DRC: Existem diversos profissionais e diversos cursos com currículos variados. O primeiro interesse na regulamentação é dos terapeutas e há muitos que não querem que avance, porque têm fraca formação científica, pessoal, comercial e ética. Abrem consultórios em vãos de escada, sem as mínimas condições de higiene e segurança para a sua prática; têm cursos de fim-de-semana e de 200 horas.
Mas como é que o paciente distingue entre um vendedor de banha da cobra e um especialista?

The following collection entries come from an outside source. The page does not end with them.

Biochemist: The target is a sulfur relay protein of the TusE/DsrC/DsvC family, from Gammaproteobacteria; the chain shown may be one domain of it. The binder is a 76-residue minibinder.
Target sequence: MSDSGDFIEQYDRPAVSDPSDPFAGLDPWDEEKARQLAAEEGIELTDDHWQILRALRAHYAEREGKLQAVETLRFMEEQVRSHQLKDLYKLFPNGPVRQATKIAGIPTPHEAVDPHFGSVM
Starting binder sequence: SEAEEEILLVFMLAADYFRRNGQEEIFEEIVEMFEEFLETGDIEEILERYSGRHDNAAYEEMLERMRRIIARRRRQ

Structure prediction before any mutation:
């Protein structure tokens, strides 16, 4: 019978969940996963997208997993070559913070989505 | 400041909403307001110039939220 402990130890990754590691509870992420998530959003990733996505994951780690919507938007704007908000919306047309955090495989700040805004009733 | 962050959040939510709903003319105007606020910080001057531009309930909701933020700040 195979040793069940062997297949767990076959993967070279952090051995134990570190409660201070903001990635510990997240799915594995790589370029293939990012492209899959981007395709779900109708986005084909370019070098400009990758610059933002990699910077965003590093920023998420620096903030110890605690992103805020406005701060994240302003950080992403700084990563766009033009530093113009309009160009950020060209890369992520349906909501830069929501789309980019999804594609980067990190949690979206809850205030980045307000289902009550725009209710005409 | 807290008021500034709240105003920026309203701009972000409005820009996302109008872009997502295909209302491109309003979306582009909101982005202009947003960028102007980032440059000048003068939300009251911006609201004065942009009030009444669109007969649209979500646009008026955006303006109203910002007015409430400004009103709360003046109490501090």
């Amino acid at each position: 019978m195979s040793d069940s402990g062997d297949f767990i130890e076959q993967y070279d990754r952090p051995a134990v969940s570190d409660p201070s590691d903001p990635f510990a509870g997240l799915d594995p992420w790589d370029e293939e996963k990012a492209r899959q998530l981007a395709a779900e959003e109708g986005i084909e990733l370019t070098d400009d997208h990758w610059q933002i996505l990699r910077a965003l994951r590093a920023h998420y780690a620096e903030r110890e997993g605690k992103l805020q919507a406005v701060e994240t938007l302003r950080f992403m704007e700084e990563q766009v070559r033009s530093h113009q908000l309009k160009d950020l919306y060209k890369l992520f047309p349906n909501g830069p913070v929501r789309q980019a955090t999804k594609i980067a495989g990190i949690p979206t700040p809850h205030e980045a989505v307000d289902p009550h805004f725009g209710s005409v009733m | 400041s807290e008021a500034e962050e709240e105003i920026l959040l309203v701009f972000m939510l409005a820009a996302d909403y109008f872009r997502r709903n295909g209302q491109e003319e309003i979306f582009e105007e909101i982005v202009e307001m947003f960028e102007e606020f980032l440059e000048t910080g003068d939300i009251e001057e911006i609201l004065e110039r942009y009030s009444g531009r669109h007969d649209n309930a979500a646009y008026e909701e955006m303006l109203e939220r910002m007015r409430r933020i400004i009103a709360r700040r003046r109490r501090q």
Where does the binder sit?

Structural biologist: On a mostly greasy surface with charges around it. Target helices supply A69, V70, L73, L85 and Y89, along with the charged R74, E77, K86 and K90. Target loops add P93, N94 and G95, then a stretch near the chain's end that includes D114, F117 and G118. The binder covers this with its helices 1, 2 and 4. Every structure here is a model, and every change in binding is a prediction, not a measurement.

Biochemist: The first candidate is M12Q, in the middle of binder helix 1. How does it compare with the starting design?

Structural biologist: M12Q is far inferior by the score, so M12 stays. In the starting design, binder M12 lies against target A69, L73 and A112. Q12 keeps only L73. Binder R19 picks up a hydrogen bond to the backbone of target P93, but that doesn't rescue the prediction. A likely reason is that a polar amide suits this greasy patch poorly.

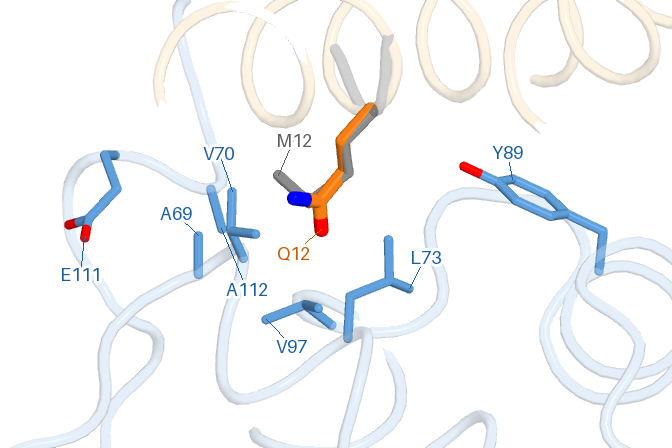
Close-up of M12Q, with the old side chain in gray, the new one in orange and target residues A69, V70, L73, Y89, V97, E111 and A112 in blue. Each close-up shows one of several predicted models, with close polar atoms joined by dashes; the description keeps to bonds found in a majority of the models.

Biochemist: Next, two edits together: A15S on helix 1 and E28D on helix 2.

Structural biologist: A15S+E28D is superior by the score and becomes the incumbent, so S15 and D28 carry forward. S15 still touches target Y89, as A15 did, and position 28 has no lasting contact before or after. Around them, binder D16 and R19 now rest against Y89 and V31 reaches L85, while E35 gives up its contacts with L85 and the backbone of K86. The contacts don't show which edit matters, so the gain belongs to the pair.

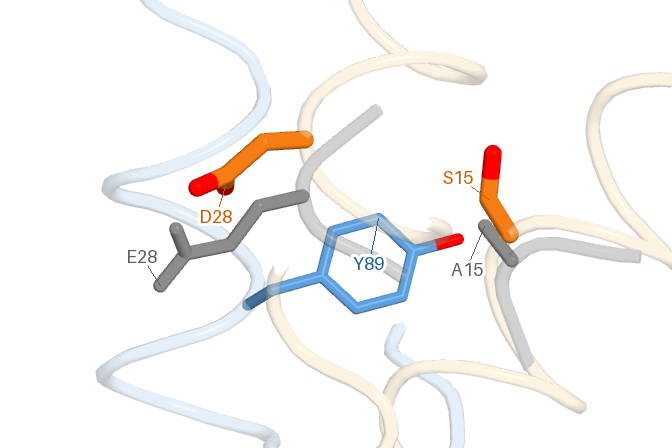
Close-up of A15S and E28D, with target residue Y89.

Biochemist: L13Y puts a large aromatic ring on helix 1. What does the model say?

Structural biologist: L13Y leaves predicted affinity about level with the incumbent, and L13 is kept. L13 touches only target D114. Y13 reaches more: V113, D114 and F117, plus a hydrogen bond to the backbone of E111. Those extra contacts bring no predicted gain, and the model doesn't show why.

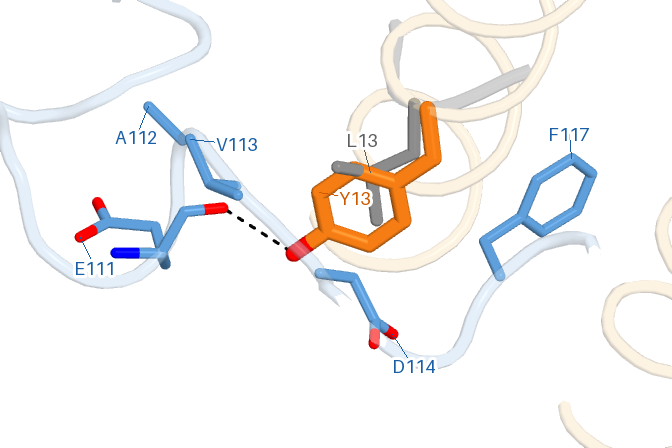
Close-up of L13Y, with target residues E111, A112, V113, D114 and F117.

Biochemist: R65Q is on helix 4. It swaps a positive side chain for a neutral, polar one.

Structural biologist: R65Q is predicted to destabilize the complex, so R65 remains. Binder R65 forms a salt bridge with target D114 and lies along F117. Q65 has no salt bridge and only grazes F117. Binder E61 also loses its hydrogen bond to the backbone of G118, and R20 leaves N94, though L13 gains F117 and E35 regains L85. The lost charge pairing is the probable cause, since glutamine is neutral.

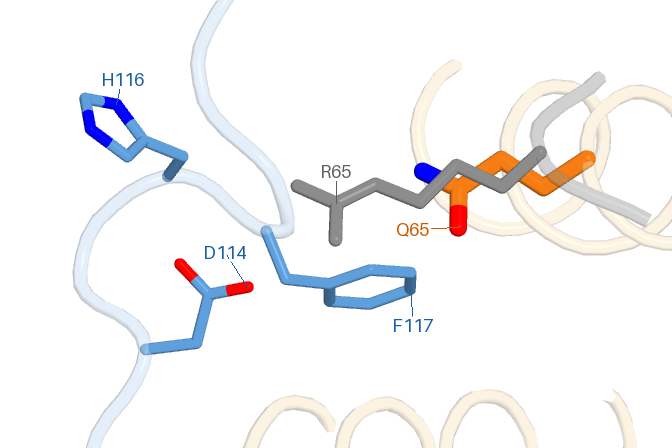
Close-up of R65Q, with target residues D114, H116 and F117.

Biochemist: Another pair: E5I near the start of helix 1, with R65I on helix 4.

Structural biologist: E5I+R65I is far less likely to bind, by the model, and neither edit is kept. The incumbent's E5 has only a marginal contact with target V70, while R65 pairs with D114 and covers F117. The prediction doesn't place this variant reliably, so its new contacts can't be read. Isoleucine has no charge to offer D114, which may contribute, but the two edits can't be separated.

DRC: O Estado interveio em 2001 e percebeu que isto tem de ser regulamentado porque os dois milhões ou mais de pacientes que já estão a recorrer a estas terapias querem saber onde podem ir e quem é que têm à frente. As escolas que existem têm de se adaptar a este crivo de formação. Ainda não saíram (legalmente) os planos de estudos da MTC e da homeopatia, mas espero que saiam em breve. Os profissionais que existem estão a ser e têm de ser avaliados.
David Marçal, o que pensa sobre o papel do Estado nesta matéria?
DM: Que sentido é que faz o Estado passar cédulas profissionais a certas pessoas que exercem uma medicina que não funciona, como a homeopatia? São simplesmente comprimidos de açúcar que não funcionam melhor do que um placebo. É como a Direcção-Geral de Veterinária emitir licenças para amestradores de dragões. E dizer que há pessoas que podem amestrar dragões e outras que não. A regulamentação vai dividir as instituições em dois tipos: aquelas que aceitam e que se sujeitam fazer licenciaturas em poderes dos Pokémon, e aquelas que são mesmo de ensino superior a sério.
DRC: O meu ''sound bite'' acaba por se concentrar nisto: os profissionais têm de ser regulamentados; os que existem tem de ser avaliados e tem que se perceber em que condições podem praticar. Não é tão cómico nem humorístico, mas é mais sério.